I can vividly remember receiving my very first double-cheek showbiz kiss. I’d been at RT for only a few weeks and had interviewed an actor from a longrunning series. We’d got on well and he was good fun, but as he got up to leave after the interview he leaned towards me.
What the hell is he doing, I wondered. Has he dropped something? Do I have food in my hair? Then, appalled, I realised he was going to kiss my cheek. And he WASN’T EVEN A RELATIVE.
I froze, stricken. I’m northern and at that time I had an inbuilt issued-at-birth resistance to showing any kind of emotion or affection in public towards family and friends, let alone strangers. Kissing on the cheek is what your granny did on your birthday, accompanied by a £1 note (I am very old), then possibly a clip round the ear.
So that poor actor might just as well have bitten the head off a goldfish and asked me to eat it. But in taking his leave with a peck, he was just being nice, not weird. It’s what actors do.

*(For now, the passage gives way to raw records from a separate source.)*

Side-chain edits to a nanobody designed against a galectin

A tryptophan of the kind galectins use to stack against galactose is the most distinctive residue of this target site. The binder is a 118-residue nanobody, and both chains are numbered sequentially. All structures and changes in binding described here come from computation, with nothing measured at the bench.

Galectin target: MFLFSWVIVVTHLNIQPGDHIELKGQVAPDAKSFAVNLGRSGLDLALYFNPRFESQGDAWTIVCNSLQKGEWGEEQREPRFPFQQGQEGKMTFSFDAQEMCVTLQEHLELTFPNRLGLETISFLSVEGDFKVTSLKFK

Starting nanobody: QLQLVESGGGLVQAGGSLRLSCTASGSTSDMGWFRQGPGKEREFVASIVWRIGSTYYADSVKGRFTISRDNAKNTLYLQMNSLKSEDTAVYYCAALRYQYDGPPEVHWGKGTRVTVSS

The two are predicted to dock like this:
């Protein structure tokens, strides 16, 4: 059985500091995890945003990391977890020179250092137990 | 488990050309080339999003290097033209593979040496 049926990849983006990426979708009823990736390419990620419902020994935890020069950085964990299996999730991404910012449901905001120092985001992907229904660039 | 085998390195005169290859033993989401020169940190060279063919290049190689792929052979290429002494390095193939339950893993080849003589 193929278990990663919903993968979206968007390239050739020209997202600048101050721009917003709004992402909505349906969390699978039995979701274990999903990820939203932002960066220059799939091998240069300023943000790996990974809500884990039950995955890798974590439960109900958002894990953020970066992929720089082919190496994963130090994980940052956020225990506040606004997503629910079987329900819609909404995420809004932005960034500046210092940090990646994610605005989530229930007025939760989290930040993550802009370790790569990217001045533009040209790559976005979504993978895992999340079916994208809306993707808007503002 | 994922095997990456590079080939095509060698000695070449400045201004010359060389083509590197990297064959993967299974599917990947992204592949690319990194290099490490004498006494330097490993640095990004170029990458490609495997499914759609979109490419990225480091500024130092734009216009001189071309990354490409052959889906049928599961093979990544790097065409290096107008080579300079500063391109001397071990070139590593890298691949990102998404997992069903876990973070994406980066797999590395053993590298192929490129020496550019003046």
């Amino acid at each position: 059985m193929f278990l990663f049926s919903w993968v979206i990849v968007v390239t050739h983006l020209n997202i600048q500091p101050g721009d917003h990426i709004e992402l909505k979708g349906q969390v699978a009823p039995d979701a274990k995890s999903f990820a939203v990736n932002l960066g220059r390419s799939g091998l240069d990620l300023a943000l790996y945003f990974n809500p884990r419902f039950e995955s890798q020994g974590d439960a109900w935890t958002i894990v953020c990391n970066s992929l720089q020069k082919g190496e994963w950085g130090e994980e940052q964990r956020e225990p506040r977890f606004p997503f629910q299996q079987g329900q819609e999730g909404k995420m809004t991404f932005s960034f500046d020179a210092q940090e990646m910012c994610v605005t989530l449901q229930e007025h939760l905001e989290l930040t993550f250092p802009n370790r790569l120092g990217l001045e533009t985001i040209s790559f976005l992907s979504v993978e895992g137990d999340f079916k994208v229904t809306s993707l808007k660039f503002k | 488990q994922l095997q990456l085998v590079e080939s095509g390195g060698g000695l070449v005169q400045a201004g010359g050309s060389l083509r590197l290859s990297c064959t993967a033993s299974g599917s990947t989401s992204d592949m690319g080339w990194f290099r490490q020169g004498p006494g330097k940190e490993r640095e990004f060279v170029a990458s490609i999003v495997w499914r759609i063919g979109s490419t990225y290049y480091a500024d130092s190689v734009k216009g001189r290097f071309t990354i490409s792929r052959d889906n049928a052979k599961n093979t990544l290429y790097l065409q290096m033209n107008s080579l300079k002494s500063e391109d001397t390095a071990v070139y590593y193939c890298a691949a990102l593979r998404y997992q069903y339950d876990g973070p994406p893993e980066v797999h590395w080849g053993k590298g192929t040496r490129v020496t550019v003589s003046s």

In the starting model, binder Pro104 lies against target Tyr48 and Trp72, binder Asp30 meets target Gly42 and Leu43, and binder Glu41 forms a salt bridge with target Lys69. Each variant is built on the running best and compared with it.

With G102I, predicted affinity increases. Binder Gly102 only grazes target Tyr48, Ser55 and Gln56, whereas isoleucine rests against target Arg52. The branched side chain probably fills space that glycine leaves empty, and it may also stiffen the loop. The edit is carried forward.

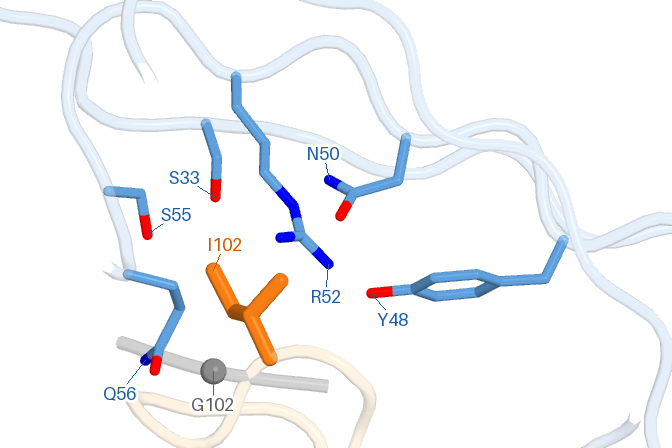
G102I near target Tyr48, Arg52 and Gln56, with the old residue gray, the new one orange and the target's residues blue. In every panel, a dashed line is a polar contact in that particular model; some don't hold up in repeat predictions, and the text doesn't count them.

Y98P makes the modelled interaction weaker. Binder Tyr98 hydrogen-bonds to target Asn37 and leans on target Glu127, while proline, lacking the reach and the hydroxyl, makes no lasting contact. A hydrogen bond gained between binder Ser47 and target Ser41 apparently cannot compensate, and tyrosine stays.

Now, of course, many decades later, I’m a thermo-nuclear luvvie. Yes, total stranger who happens to be on telly, by all means kiss my cheeks! That’s what they are for! We’re not kin, but what the hell. I don’t even expect a £1 note OR a clip round the ear. Oh, and person who makes a comedy I once said I liked, by all means go in for a hug!
Aidan Turner, of course you can fling your arms around me, just so long as you make sure that everyone can see you doing it. Because if they don’t you’ll have to do it again. Then again. Just for luck. And a photo.
Hugging. It’s a funny one. When did we all start snuggling up to one another? When did it become fine for total strangers to share a platonic squeeze? When I was that young northern lass, before I was transfixed by fancy London ways, I thought hugging strangers was something you did on mountainsides as you waited for rescue after you’d walked up Annapurna in flip flops. Or if your aeroplane crashed in the Andes, just before you had to eat each other.
But everyone hugs on the telly, family, friends, strangers… everyone… even reporters do it when they make people cry (hello Victoria Derbyshire). They do it all the time on the raucous Big Family Cooking Showdown (Tuesday BBC2). Gosh, it’s exhausting. Families give each other congratulatory cuddles when a dish goes well, or when it doesn’t, they crowd in for the inevitable tears.
Yes, of course, there MUST be tears. And in this week’s episode a courting couple (what a lovely old-fashioned phrase) even get in a few quick snogs. For goodness’ sake, you’re on telly. Behave!
Presenters Nadiya Hussain and Zoë Ball, who are both brilliant in very different ways yet have so little to do apart from cheerlead, join in too. It’s a massive great hugathon.
Cooking Showdown is such a full-on noisy family-fest it’s like being in the supermarket, an unwilling eavesdropper as parents pantomime-yell at their kids, expecting us, the hapless hostages, to smile indulgently.
I never do, obviously. Maybe Showdown is simply trying too hard to be fun and lively because it’s a format that doesn’t quite work – it’s like watching the neighbours cook tea. And I know anything goes on telly now (Love Island/hell/handcart) but can we all just have a bit more decorum? Thank you.